_TASK DIRECTIONS_. Set down, exactly as written, the lines from the line holding "## Arg56Lys/Tyr107Thr" to the end of the data, inclusive, skipping any pictures.

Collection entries
————————

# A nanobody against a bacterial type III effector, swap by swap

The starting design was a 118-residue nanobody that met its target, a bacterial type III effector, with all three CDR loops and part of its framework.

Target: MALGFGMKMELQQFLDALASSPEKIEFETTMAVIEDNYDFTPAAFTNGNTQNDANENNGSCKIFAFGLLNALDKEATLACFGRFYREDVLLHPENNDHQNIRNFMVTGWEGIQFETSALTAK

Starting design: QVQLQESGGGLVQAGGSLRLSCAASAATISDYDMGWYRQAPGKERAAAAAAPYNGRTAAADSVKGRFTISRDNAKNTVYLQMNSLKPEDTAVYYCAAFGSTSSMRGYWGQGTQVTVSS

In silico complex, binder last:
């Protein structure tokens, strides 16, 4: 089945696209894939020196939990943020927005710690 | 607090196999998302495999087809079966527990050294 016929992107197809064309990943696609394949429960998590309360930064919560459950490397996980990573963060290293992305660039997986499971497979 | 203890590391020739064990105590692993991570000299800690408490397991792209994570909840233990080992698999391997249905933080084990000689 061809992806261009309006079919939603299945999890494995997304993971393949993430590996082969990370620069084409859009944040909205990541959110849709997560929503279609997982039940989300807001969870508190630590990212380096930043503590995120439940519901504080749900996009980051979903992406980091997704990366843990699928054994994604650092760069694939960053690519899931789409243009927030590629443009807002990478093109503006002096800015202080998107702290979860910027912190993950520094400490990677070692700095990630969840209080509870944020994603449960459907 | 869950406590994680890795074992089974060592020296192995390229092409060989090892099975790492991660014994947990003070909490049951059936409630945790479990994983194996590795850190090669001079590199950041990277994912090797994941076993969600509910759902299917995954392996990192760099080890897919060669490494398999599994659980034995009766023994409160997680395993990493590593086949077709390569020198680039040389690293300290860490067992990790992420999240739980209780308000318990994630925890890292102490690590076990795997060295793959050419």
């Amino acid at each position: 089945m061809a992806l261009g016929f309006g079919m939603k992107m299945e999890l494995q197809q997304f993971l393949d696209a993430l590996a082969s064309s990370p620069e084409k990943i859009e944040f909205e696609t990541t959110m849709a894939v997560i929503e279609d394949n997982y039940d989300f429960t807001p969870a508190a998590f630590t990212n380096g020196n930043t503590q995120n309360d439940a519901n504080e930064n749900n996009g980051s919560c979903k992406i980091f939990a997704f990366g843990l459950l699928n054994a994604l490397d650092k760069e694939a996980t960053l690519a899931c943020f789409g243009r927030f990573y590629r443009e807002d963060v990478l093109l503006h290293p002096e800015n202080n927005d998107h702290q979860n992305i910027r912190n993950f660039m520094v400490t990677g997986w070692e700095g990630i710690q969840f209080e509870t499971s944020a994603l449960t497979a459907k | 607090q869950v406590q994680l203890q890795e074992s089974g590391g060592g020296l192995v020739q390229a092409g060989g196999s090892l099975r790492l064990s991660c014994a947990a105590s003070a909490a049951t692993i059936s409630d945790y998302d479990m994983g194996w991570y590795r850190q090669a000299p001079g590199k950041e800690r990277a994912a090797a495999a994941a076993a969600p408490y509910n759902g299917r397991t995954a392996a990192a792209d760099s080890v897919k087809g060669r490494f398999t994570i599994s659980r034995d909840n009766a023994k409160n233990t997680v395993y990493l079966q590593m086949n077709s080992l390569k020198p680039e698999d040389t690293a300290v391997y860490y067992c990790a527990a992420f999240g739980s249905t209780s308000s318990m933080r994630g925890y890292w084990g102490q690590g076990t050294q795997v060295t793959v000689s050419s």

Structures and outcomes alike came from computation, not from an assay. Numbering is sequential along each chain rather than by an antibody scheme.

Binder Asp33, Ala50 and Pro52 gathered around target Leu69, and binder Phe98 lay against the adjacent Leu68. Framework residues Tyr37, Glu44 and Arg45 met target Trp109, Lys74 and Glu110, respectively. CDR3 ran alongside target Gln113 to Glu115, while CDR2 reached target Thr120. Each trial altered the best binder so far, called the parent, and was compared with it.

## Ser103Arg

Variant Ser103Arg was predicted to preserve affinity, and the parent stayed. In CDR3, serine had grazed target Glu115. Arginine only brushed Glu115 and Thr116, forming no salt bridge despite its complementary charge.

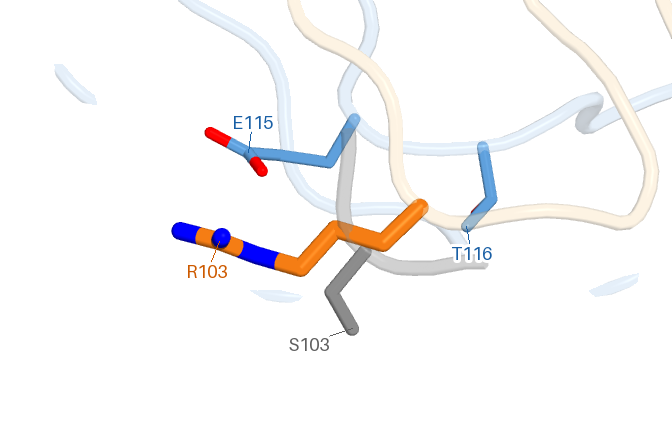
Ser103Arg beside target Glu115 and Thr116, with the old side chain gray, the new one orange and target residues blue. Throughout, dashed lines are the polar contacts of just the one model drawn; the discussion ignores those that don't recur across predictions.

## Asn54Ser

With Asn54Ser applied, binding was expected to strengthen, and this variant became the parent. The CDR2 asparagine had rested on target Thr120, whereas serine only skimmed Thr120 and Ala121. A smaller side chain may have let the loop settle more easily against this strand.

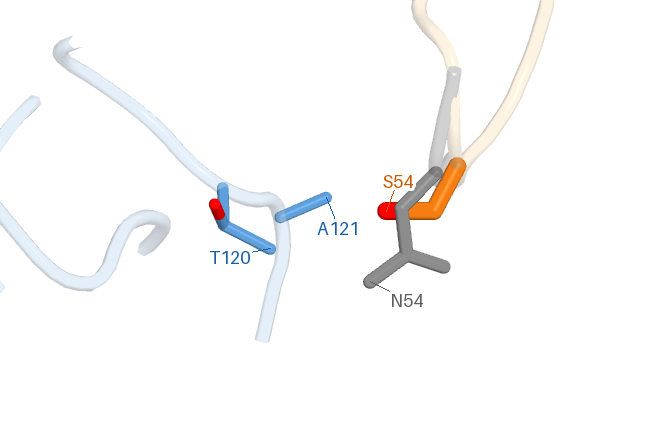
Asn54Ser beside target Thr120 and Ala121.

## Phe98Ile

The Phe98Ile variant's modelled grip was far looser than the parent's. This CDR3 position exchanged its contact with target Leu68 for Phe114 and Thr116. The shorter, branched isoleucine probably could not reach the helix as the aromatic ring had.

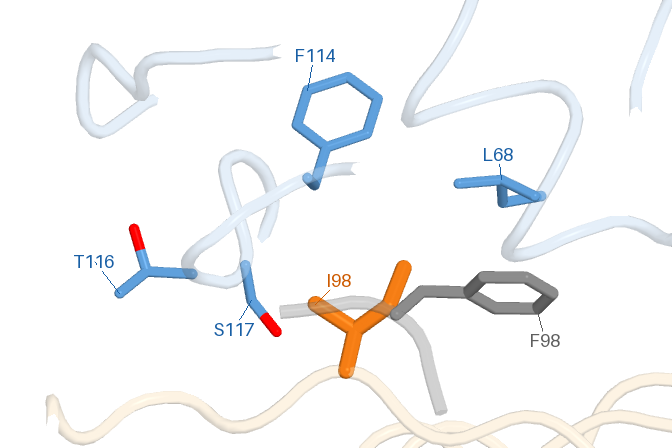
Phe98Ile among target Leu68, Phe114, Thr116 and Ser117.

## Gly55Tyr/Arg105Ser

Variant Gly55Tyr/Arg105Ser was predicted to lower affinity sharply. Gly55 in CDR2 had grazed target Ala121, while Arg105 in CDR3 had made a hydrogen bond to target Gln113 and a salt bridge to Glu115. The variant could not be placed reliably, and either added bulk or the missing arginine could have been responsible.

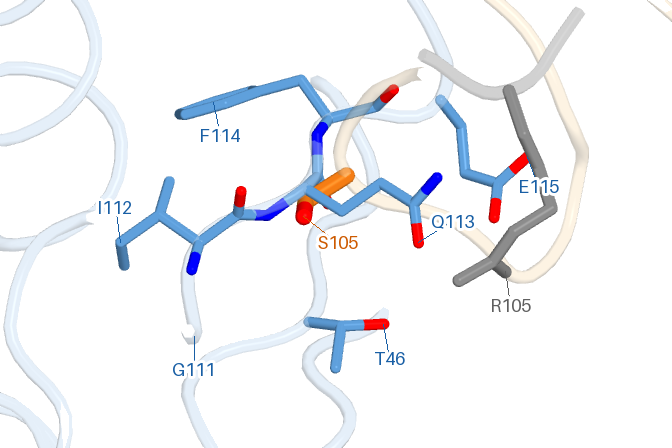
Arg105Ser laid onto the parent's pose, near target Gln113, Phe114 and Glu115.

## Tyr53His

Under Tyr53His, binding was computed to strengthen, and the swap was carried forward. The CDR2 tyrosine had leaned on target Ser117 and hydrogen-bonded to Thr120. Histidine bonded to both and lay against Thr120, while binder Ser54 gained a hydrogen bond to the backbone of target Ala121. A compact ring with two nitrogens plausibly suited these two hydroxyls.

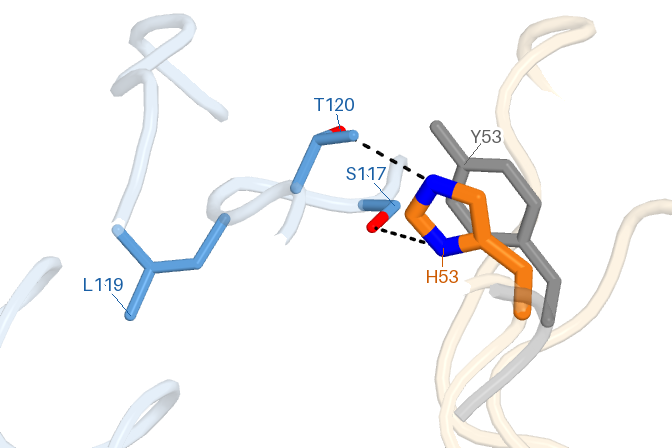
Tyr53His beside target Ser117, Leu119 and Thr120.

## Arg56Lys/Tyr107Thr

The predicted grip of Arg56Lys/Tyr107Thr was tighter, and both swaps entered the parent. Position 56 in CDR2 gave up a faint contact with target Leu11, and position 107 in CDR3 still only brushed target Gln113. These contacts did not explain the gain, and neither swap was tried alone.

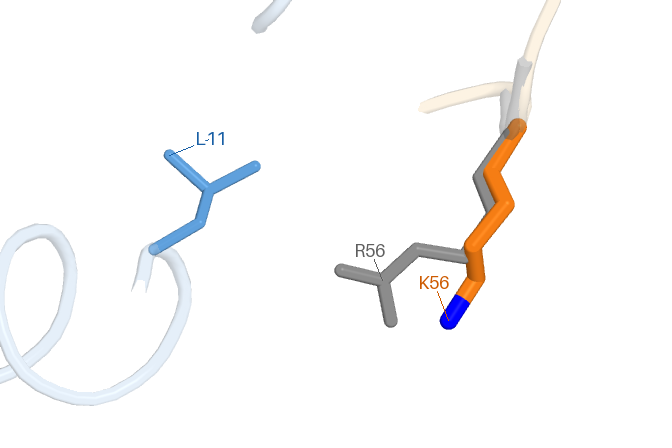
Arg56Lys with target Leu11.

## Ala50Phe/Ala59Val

————————

_EXPECTED ANSWER_.
## Arg56Lys/Tyr107Thr

The predicted grip of Arg56Lys/Tyr107Thr was tighter, and both swaps entered the parent. Position 56 in CDR2 gave up a faint contact with target Leu11, and position 107 in CDR3 still only brushed target Gln113. These contacts did not explain the gain, and neither swap was tried alone.

Arg56Lys with target Leu11.

## Ala50Phe/Ala59Val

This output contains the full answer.